[[ Exercise material open ]]

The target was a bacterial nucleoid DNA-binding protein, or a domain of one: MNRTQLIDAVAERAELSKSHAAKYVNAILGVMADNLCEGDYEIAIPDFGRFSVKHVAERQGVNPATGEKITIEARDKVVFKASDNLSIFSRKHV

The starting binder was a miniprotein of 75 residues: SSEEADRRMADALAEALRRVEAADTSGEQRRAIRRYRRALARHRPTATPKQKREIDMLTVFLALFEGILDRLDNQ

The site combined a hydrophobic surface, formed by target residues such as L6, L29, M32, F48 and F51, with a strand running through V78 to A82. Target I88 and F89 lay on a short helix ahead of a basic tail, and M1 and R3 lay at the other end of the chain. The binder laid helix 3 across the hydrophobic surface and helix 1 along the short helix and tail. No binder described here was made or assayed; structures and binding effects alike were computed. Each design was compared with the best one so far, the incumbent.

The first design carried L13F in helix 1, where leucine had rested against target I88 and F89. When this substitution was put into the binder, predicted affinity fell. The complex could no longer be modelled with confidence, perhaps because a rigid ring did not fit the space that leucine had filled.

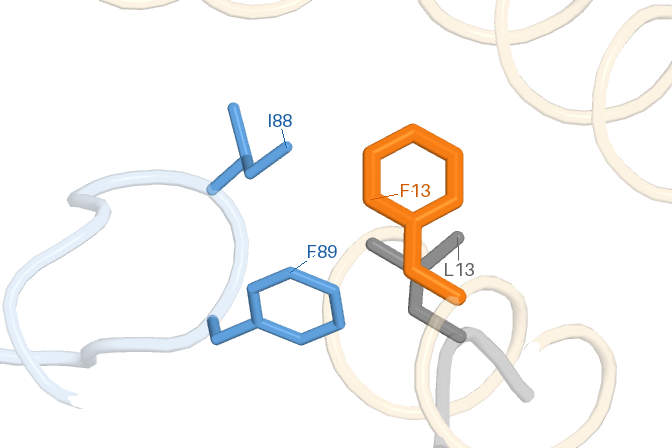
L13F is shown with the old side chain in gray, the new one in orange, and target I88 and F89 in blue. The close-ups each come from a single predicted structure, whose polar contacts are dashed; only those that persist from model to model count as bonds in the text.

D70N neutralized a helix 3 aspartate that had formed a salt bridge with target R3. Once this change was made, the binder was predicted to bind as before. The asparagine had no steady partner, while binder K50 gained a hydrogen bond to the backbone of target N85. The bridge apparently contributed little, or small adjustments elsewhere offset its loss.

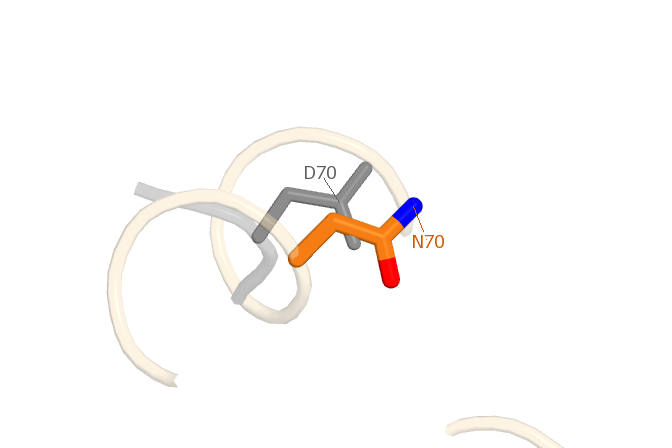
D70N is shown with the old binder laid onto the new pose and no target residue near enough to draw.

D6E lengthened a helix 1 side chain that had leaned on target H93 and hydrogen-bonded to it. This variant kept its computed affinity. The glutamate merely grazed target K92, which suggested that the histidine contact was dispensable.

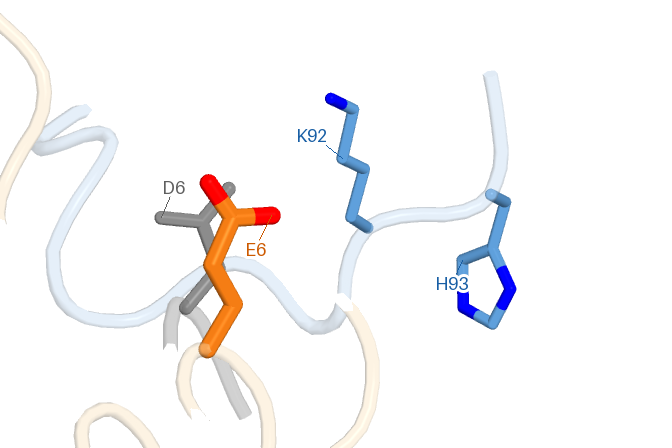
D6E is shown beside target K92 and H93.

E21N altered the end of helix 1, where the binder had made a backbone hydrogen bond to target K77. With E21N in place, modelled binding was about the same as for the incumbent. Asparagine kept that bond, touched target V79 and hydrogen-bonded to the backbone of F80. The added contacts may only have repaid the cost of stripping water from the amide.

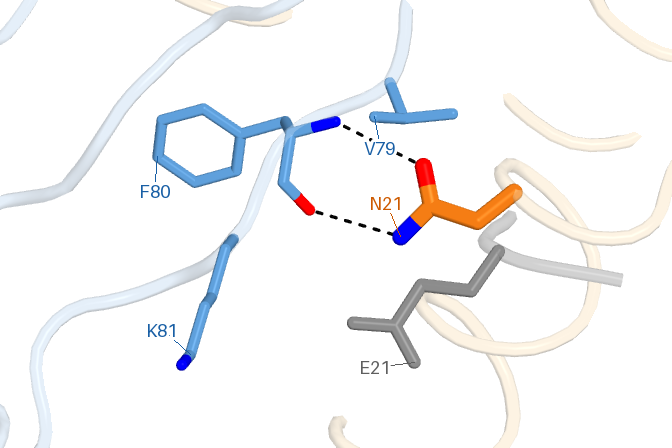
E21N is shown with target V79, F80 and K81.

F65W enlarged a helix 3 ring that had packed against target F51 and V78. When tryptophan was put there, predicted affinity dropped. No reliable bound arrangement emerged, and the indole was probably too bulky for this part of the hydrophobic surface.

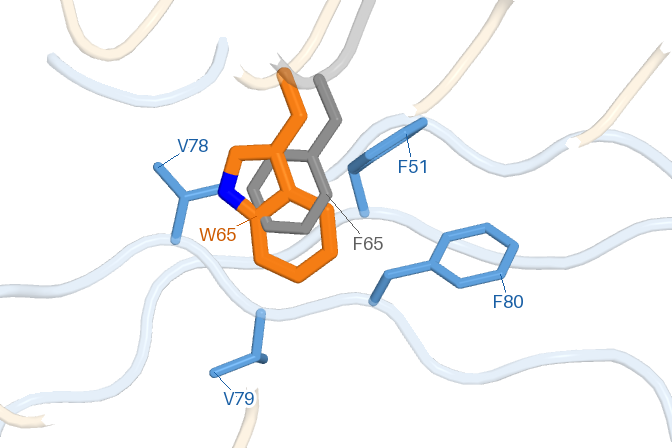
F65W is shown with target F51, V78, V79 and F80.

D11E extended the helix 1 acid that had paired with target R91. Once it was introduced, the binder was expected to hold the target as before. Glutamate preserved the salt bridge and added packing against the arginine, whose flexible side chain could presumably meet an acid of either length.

[[ Exercise material closed ]]

The lines to copy are those above that contain the string "only".

L13F is shown with the old side chain in gray, the new one in orange, and target I88 and F89 in blue. The close-ups each come from a single predicted structure, whose polar contacts are dashed; only those that persist from model to model count as bonds in the text.
E21N altered the end of helix 1, where the binder had made a backbone hydrogen bond to target K77. With E21N in place, modelled binding was about the same as for the incumbent. Asparagine kept that bond, touched target V79 and hydrogen-bonded to the backbone of F80. The added contacts may only have repaid the cost of stripping water from the amide.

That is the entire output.